然而,道理明晰,心却不再听从理智的号令。
那担忧,那悸动,那莫名的不安,并非源于佛法所言的“慈悲众生”。那是一种更为具体、更为灼热、甚至带着一丝独占意味的情感。它指向明确,只关乎那一个名唤沈云舒的女子。
他开始在夜深人静时,于禅房窗前伫立,目光不由自主地投向长安城的方向。那里的万家灯火,有一盏属于沈府,属于那个让他心绪不宁的少女。他仿佛能穿透这遥远的距离,看到她或许正对烛垂泪,或许正倔强地挺直脊背,与家族的压力无声抗争。
寺中的生活依旧平静,木鱼声、诵经声、扫地声,交织成不变的韵律。但在了尘看来,这平静之下,早已暗潮汹涌。那潮水并非来自外界,而是源自他已然失守的内心。
他不再试图强行镇压,而是学着师父所言,开始“观照”这份妄念。他清晰地看到,那名为“了尘”的坚固外壳,正在从内部生出细微的裂痕。一种陌生的、炽热的、属于“周尘”本我的渴望,正试图破壳而出。
这认知让他感到恐慌,却又隐隐带着一丝解脱般的战栗。
他依旧每日完成着僧人的功课,履行着僧人的职责。
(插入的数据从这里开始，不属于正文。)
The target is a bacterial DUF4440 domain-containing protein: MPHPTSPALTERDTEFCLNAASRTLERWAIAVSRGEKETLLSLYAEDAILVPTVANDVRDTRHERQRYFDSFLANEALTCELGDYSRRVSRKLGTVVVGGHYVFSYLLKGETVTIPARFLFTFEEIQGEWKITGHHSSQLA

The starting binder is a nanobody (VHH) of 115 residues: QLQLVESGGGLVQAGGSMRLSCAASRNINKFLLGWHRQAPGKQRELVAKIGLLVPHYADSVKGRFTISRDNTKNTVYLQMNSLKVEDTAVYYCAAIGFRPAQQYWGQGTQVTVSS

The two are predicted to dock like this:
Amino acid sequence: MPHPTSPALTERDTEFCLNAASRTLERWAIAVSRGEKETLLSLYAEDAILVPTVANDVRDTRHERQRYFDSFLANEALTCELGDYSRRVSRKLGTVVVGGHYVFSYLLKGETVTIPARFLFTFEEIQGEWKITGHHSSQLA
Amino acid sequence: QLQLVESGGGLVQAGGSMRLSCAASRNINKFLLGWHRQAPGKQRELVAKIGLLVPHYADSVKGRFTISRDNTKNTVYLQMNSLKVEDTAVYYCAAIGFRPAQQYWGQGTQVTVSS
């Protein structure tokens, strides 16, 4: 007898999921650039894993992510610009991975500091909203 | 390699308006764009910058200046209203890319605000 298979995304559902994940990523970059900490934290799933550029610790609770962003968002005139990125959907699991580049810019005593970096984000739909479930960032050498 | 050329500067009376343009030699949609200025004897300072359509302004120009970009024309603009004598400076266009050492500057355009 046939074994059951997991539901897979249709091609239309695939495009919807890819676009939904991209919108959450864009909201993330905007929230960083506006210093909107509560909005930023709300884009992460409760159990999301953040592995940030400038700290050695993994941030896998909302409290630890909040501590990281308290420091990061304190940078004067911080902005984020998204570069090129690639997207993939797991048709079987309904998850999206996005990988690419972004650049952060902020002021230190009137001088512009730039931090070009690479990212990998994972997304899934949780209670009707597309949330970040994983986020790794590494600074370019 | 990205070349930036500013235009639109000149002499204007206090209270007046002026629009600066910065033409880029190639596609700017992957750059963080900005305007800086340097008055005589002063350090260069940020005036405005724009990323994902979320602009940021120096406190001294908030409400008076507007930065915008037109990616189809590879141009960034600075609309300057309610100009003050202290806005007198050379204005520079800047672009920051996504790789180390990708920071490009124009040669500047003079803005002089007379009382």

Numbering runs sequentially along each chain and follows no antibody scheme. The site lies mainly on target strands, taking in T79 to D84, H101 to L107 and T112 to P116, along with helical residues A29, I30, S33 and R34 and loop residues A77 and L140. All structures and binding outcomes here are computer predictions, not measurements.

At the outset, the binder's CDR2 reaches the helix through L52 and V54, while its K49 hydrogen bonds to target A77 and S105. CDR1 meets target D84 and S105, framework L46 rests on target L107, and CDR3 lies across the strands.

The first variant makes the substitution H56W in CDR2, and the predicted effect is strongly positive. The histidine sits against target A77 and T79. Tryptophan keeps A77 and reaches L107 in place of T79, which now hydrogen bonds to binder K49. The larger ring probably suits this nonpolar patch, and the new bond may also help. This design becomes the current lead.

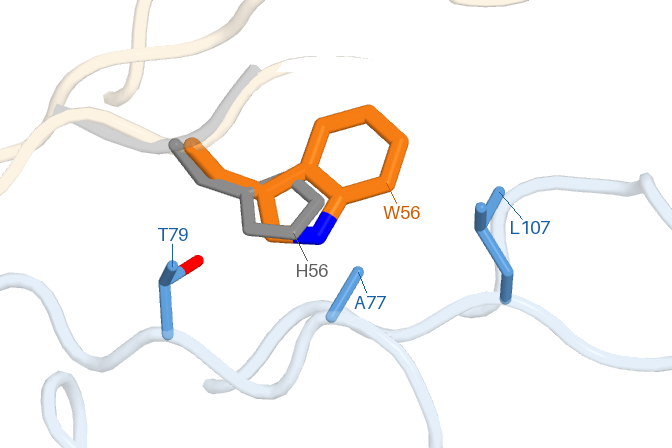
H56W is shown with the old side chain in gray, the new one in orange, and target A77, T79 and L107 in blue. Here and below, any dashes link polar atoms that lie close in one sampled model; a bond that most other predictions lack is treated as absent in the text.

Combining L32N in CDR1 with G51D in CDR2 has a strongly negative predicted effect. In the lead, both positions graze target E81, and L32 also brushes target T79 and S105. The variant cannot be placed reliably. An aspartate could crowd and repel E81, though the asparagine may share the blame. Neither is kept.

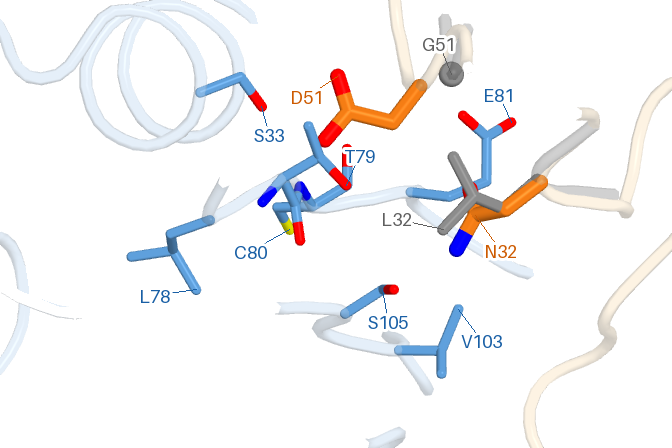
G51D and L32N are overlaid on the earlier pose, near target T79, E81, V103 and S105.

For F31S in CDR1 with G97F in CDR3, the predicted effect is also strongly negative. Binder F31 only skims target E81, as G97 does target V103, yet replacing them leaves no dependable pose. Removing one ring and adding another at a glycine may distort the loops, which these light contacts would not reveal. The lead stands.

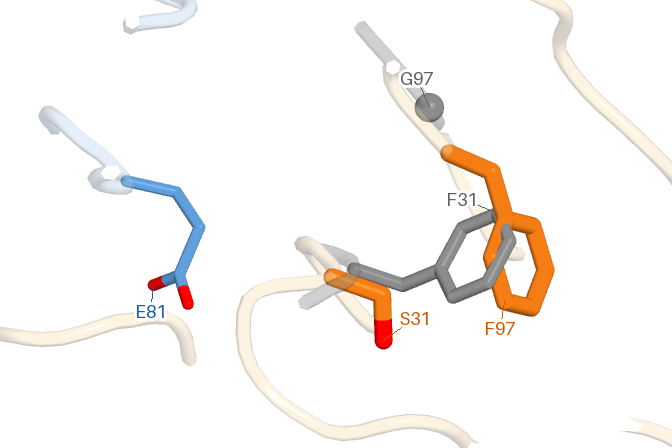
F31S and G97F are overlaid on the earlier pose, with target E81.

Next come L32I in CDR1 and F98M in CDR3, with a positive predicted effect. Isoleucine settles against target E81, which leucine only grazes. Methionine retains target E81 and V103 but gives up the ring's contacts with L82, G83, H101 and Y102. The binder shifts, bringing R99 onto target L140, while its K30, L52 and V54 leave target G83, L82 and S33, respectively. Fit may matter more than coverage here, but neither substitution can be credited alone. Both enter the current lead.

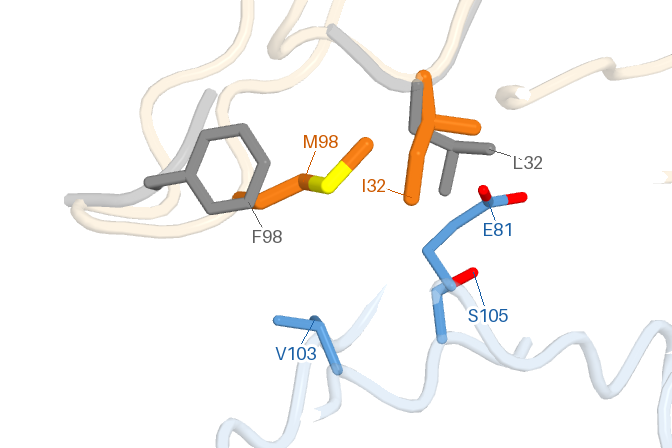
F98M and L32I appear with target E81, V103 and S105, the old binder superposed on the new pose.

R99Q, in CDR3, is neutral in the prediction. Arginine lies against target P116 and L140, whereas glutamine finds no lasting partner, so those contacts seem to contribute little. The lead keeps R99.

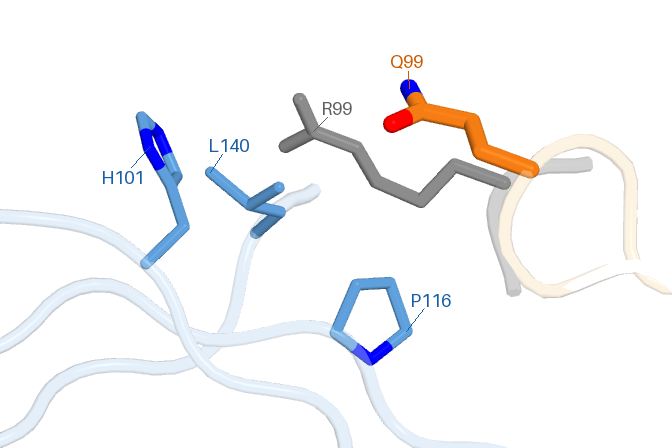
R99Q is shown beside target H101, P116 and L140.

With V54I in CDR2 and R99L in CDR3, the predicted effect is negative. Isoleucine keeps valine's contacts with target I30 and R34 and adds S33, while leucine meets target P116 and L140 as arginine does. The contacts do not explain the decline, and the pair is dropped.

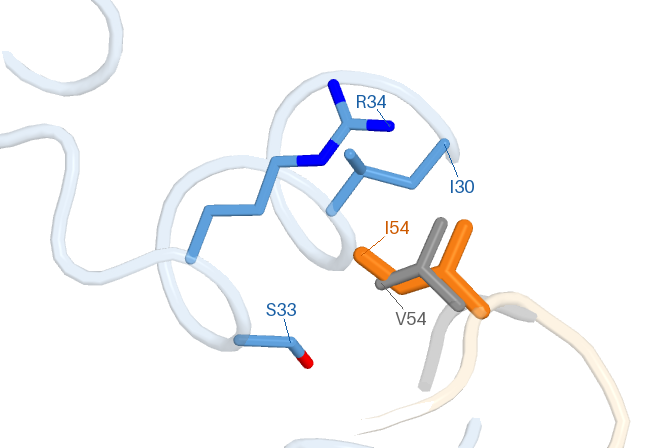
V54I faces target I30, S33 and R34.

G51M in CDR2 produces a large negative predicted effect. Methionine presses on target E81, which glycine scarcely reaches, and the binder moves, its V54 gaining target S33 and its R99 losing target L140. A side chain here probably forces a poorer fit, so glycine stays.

但他的眼神,偶尔会掠过一丝游离;他捻动佛珠的手指,有时会无意识地停顿。那青灰色的僧衣之下,包裹着的,是一颗正在经历着无声风暴、逐渐脱离既定轨迹的心。
慈恩寺的桃花早已落尽,枝头缀满了青涩的果实。而了尘心中那棵不该萌发的幼苗,却在暗流的滋养下,悄然扎根,顽强生长。他并不知道这幼苗最终会开出怎样的花,结出怎样的果,他只隐约感觉到,有些东西,已经不一样了。山雨欲来的沉闷,不仅笼罩在长安城的上空,更沉沉地压在了他的心头。